Telecommunications and delivery company Post Luxembourg, with 4,620 workers, maintained top spot for the sixth consecutive year in the ranking of 20 companies, despite a small cut to their staffing levels. Another state-owned firm, rail operator CFL, held onto second spot, increasing its staff to 4,580, a rise of 70 on the previous year.
List largely unchanged
Luxair, the national airline, just clung on to its spot in the top 10 after a torrid year in which the Covid-19 pandemic forced widespread travel disruption. Having cut more than 100 posts in 2020, it slipped two places from eighth the previous year.
The family-owned Cactus supermarket chain remains the country’s largest private employer, with 4,460 workers, adding 40 posts in the last year.
Arcelor Mittal, which was once the country’s biggest employer, has dropped down the rankings, slipping one place to sixth. It had 3,660 employees in January, compared with more than 6,000 at the start of the last decade.

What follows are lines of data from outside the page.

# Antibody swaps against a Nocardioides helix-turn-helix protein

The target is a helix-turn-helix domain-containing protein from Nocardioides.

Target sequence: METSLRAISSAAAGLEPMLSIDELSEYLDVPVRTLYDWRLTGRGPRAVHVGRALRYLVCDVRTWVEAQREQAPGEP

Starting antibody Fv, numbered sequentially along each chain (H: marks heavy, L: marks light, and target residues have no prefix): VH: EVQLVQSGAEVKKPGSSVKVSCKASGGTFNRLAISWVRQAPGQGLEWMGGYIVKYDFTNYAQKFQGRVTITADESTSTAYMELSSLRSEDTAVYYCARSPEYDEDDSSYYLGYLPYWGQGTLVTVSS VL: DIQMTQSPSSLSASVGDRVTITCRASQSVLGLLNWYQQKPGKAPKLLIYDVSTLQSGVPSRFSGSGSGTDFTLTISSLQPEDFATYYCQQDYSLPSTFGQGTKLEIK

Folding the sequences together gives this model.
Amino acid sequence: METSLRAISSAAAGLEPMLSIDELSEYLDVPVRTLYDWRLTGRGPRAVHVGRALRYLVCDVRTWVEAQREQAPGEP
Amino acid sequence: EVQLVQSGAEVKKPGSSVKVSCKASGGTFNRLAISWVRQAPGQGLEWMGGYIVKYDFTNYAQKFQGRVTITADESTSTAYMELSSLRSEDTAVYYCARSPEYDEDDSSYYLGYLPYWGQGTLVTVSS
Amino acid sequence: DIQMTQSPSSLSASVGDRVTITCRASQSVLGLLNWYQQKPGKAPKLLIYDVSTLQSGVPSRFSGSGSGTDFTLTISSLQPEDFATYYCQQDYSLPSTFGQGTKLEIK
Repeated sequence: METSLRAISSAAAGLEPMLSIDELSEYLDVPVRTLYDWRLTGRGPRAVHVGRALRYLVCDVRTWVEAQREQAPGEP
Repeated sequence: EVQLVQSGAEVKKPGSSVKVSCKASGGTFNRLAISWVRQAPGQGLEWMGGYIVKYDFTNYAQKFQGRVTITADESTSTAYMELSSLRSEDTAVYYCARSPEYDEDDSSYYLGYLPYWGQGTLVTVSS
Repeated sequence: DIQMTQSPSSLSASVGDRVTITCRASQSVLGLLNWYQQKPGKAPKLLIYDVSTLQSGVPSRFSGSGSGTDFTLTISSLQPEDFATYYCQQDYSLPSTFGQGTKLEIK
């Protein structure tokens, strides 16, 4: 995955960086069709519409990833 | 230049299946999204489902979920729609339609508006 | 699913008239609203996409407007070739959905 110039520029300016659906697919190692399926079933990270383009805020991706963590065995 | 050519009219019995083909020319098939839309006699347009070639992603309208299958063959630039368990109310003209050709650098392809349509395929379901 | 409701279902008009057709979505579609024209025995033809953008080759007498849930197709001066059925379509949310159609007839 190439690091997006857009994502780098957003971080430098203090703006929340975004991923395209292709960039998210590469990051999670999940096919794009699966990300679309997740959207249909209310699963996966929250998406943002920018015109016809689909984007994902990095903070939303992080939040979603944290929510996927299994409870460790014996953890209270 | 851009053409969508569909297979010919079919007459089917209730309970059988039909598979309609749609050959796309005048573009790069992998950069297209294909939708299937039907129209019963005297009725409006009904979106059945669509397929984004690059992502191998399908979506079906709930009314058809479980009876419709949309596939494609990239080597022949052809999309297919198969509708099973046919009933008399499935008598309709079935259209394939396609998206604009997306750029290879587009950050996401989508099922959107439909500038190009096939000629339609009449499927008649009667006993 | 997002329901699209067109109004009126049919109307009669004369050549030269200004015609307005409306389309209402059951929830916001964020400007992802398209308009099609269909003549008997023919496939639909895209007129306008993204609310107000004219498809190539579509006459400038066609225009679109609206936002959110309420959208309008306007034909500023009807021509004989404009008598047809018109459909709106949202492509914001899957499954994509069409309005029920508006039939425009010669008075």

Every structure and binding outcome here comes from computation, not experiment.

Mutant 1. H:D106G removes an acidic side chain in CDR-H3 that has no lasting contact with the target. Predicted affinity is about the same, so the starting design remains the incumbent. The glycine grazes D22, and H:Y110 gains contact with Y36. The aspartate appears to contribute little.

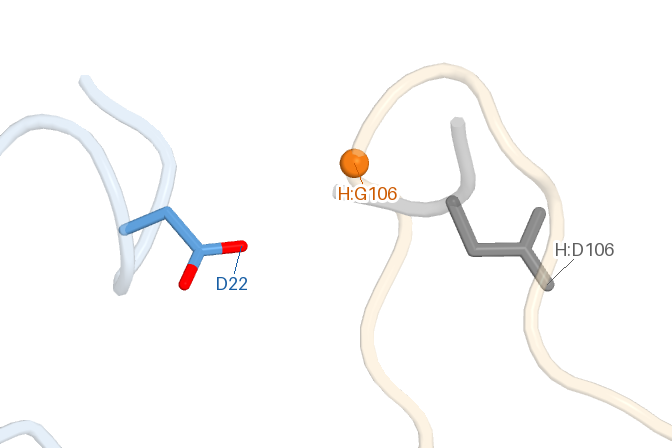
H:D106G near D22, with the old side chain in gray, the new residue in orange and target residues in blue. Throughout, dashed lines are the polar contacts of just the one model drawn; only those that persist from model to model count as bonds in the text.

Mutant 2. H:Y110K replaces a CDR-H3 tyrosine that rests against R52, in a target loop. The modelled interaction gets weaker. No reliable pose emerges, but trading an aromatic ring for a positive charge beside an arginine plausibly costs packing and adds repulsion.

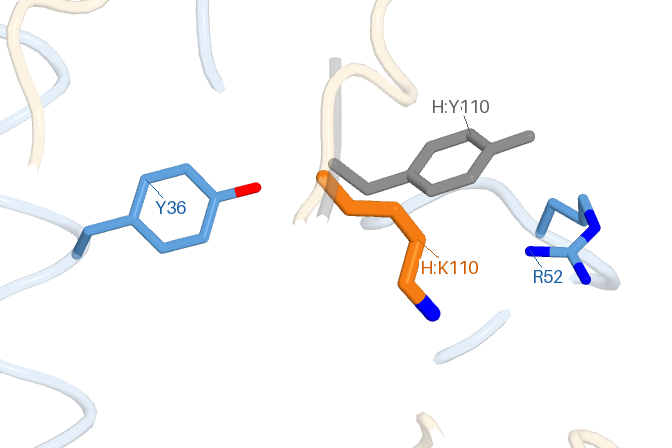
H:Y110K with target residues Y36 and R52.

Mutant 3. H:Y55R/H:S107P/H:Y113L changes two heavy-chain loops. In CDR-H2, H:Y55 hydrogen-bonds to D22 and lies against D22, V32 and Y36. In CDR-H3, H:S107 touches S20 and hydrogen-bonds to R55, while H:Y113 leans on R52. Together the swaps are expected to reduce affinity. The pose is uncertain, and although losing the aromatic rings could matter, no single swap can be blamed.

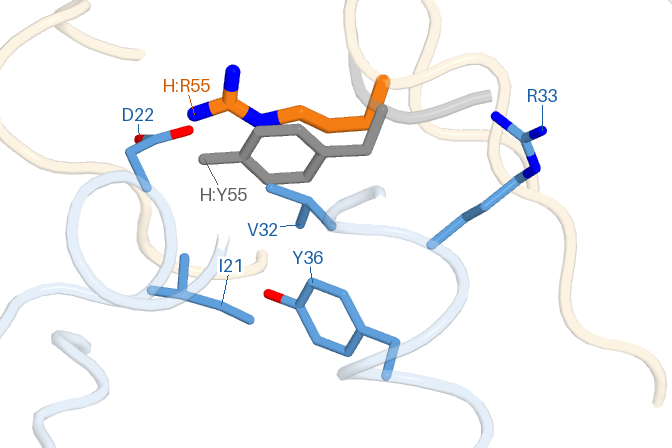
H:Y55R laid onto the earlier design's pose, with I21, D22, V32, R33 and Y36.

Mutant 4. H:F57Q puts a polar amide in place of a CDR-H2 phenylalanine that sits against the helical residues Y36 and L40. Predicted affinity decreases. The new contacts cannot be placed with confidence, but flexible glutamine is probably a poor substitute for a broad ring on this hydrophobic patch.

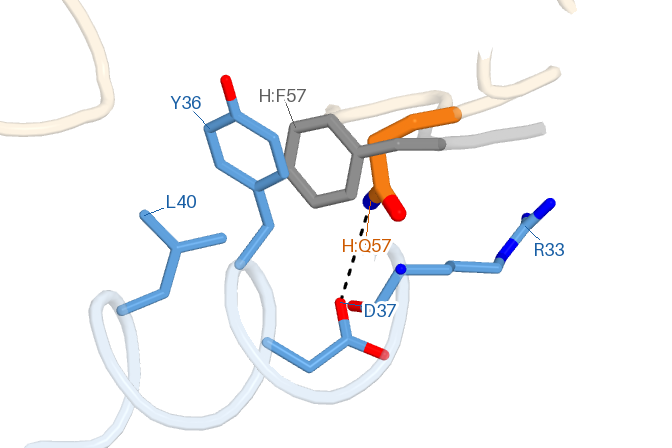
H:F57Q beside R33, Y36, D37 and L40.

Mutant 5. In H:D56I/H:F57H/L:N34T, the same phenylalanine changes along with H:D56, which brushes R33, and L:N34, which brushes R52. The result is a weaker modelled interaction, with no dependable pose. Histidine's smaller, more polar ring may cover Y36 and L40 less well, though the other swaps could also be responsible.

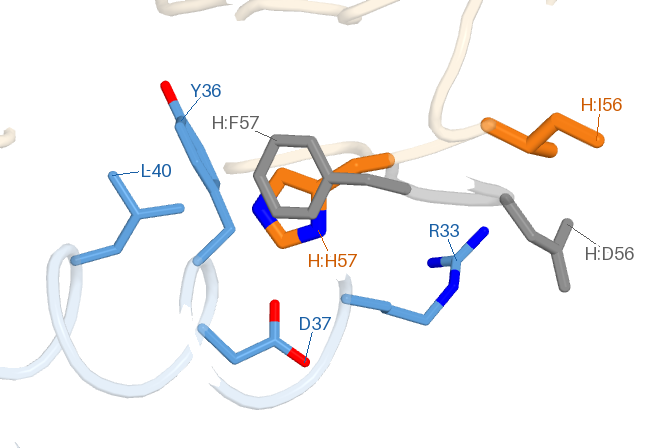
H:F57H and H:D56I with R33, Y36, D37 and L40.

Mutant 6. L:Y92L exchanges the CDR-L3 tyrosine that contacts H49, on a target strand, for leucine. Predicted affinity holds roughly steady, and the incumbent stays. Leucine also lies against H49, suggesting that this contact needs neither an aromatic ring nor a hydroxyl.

The world's largest steelmaker closed one plant in Bettembourg in 2016 and sold another in Dudelange to London-based Liberty Steel in 2019. Most workers at the Dudelange plant have been receiving unemployment compensation in recent months through a government furlough scheme, amid ongoing financial problems at Liberty Steel.
ArcelorMittal swapped places in this year’s ranking with BGL BNP Paribas, the Luxembourg unit of the French banking firm, which moved into fifth spot. It started 2021 with just over 4,000 workers in Luxembourg.
The huge growth of online retailer Amazon, which entered the top 10 list for the first time last year, shows no signs of slowing. It added more than 500 new posts in 2020 to climb to eighth spot in this year’s rankings. It had 3,280 staff at its European headquarters in Luxembourg in January, almost four times the total it had in 2015.
The corporate giant, which overturned a European Commission ruling at the European Court of Justice in May that a favourable tax decision by Luxembourg had amounted to illegal state aid, has also announced that it plans to create a further 600 posts in the country this year.
Other positions on the annual list remain unchanged from last year. Security, cleaning and catering contractor Dussman in Contern comes in fourth with 4,390 workers; while the top 10 ranking is completed by tyre manufacturer Goodyear Dunlop, in at seventh with 3,570 jobs, and Big Four accounting company PricewaterhouseCoopers (PwC) , in ninth place with 2,980 employees.